Daniel Monteiro pressiona Abílio e cobra avanço no Contorno Leste em Cuiabá

O impasse em torno do Contorno Leste voltou ao centro do debate na Câmara de Cuiabá. O vereador Daniel Monteiro (Republicanos) contestou a explicação do prefeito Abílio Brunini (PL), que atribui a paralisação das ações na área à falta de recursos no caixa municipal.

Monteiro afirmou que a prefeitura precisa buscar saída política e financeira para destravar a obra, em vez de apenas apontar restrições orçamentárias. Para ele, a administração da capital deveria articular recursos fora do orçamento próprio e assumir a condução do problema.

A cobrança ocorre em meio a um cenário já complexo na região, que reúne obras incompletas, investigação policial sobre desvio de verbas e a necessidade de cerca de R$ 100 milhões para desapropriações. Segundo o texto original, mais de 60% da estrutura ainda precisa ser executada.

Na tribuna, o vereador rejeitou a ideia de que a responsabilidade pelo atraso possa ser transferida ao Legislativo. Ele sustentou que cabe ao prefeito liderar a busca por soluções e não apenas relatar dificuldades administrativas.

Monteiro também citou alternativas como linhas de crédito subsidiadas pelo BNDES e repasses diretos da União. O parlamentar defendeu que o dinheiro federal volte para Mato Grosso e afirmou que o chefe do Executivo municipal tem obrigação de negociar recursos, independentemente de alinhamento partidário.

Do lado da prefeitura, a versão apresentada por Abílio Brunini é de que há impedimentos jurídicos e financeiros no momento. O prefeito mencionou o inquérito policial que atingiu o contrato original com a empresa responsável e disse que o município precisa aguardar o desfecho legal antes de avançar.

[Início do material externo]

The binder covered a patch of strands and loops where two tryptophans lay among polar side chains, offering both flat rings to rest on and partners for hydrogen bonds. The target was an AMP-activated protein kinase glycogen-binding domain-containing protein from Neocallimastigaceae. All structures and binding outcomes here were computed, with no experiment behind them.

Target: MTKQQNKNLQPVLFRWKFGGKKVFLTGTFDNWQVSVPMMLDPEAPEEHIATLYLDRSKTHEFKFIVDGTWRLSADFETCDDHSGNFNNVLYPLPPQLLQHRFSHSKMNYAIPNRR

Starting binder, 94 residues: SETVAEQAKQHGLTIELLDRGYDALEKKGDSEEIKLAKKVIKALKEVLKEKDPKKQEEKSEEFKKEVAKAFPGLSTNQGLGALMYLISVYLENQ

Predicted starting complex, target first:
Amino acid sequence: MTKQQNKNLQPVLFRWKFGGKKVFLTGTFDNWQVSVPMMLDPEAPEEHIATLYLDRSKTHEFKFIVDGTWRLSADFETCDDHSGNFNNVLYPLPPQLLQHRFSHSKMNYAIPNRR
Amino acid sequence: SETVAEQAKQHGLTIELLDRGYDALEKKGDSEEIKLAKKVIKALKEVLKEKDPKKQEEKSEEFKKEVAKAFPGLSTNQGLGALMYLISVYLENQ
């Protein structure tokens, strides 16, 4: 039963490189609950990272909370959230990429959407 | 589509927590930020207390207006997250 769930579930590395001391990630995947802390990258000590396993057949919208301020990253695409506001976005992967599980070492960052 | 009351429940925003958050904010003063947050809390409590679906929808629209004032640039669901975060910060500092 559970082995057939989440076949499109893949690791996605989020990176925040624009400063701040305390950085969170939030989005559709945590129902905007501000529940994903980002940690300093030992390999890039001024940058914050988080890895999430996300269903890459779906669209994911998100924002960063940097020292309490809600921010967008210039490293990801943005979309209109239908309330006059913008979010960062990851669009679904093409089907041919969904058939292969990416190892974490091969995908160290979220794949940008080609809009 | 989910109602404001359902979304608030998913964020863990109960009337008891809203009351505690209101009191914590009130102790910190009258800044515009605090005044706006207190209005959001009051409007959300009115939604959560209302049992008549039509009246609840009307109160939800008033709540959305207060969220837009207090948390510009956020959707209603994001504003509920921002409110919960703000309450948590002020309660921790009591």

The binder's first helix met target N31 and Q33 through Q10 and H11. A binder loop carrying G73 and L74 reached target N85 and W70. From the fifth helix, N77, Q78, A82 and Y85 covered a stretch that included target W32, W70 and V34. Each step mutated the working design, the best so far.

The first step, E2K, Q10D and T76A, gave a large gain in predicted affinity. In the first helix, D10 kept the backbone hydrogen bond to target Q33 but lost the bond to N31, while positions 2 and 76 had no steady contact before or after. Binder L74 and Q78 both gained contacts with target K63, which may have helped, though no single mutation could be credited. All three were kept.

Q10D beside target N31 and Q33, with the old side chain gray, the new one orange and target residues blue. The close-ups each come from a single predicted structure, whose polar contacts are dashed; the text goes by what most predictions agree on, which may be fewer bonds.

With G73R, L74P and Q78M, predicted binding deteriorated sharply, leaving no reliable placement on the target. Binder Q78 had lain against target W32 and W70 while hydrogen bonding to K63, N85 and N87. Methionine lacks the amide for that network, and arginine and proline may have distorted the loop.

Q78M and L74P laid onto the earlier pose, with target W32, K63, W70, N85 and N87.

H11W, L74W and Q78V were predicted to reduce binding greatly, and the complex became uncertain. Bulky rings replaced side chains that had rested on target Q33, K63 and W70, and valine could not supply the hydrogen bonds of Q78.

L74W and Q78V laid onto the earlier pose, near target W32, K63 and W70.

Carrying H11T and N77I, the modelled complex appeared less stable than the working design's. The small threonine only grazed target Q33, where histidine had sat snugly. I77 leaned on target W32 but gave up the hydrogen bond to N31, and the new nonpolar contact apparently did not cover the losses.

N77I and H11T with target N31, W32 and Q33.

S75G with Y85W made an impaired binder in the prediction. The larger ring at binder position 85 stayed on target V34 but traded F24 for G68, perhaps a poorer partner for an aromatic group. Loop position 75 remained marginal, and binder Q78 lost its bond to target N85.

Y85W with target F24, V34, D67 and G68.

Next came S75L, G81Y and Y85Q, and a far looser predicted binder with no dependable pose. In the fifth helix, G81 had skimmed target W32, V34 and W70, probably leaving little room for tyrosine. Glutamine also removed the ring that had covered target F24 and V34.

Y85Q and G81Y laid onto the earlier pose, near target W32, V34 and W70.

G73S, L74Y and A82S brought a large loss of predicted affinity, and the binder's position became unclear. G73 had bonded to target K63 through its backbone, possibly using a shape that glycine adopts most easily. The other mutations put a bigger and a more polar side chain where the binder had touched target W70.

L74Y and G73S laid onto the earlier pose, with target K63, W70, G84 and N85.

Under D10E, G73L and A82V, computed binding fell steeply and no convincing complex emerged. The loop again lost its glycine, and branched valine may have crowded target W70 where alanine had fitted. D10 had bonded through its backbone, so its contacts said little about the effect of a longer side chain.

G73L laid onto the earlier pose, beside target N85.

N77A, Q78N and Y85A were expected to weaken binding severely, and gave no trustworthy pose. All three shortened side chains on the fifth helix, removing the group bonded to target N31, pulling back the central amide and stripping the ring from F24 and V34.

Brunini também destacou o impacto do custo total da intervenção, incluindo a regularização fundiária e a indenização de mais de mil famílias de baixa renda. Reportagem produzida pelo Bastidor MT com base em informações publicamente divulgadas pela fonte original.


Comentário do Bastidor:

A disputa expõe um ponto sensível da gestão pública: quando uma obra estratégica trava, o custo político vira social. Para o cidadão, isso significa demora na regularização fundiária, insegurança sobre moradia e mais pressão sobre a infraestrutura urbana. A busca por crédito ou repasses federais pode ser uma saída, mas depende de capacidade de articulação e de execução técnica. Sem isso, a conta fica no tempo perdido e no serviço que não chega.